The philosophical argument developed by Dneprov is presented in the form of Socratic dialogue. Consequently, the main conclusion from the Portuguese stadium is contained in the final words of the main character, Professor Zarubin: "I think our game gave us the right answer to the question 'Can machines think?' We have proven that even the most perfect simulation of machine thinking is not the thinking process itself."

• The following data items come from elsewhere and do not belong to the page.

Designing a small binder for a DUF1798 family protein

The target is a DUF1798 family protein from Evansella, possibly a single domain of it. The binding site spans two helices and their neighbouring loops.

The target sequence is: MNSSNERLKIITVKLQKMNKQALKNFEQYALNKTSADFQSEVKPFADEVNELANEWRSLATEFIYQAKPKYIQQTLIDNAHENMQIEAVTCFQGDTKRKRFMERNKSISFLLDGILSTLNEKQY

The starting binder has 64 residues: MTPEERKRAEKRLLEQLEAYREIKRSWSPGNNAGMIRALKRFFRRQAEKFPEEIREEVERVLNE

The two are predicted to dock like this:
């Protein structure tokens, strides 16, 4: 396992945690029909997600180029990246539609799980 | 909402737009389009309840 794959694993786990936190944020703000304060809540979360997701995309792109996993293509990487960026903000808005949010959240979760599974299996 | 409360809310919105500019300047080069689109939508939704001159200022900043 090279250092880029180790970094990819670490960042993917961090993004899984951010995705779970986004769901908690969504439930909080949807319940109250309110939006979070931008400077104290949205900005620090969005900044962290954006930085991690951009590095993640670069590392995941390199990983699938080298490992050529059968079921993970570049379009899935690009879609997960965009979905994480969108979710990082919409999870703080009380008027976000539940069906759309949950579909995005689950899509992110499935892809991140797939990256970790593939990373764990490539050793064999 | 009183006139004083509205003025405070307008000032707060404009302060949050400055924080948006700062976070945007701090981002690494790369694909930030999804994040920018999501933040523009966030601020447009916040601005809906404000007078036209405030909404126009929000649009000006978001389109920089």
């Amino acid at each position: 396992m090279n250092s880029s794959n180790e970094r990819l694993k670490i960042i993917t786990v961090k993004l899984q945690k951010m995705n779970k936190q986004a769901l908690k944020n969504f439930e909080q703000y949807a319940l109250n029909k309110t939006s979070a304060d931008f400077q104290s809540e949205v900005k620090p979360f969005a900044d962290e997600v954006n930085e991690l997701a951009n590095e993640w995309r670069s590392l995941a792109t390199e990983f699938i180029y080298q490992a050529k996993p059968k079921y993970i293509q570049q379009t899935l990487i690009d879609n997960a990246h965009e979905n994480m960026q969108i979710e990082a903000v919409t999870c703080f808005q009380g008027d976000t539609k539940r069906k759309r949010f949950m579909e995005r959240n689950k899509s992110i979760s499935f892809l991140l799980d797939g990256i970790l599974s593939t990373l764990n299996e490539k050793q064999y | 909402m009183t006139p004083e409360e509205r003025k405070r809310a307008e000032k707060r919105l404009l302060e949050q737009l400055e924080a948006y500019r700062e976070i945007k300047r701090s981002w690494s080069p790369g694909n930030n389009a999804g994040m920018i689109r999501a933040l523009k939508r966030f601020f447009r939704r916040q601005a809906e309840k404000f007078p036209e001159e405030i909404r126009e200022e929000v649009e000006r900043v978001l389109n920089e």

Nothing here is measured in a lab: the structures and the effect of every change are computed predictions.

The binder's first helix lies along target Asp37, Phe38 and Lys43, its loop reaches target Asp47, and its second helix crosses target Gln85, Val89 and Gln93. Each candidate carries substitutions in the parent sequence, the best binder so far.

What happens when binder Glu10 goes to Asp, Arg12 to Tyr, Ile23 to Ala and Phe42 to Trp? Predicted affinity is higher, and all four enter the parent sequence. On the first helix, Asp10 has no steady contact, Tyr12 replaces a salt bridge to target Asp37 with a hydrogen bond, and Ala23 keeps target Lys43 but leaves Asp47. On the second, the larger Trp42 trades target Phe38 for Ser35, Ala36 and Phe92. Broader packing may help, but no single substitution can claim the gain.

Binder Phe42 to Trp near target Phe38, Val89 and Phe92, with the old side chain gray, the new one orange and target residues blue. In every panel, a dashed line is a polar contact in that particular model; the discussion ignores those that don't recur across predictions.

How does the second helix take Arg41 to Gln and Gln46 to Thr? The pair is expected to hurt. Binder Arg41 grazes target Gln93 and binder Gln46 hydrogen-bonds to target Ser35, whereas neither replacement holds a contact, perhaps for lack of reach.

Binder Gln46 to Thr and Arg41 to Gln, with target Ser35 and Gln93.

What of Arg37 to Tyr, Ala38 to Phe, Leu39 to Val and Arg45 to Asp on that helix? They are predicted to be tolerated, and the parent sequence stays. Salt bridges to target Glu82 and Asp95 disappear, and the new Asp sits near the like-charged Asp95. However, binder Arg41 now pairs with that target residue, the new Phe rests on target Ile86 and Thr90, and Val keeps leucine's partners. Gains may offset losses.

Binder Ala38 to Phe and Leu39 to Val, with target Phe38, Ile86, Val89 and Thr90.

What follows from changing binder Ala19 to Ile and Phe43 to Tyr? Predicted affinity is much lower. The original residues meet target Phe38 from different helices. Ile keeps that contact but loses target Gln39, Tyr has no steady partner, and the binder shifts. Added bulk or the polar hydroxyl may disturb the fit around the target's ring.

Polish science fiction writer Stanisław Lem summarizes Dneprov's argument in his book Summa Technologiae (1964) as follows:

Physicist and science fiction writer Anatoly Dneprov has described an experiment in his novella, whose aim was to debunk a thesis about "infusing with spirituality" a language-to-language translation machine by replacing the machine's elements such as transistors and other switches with people who have been spatially distributed in a particular way. Performing the simple functions of signal transfer, this "machine" made of people translated a sentence from Portuguese into Russian, while its designer asked all the people who constituted the "elements" of that machine what this sentence meant. No one knew it, of course, because the language-to-language translation was carried out by the system as a dynamic whole. The designer (in the novella) concluded that "the machine was not intelligent."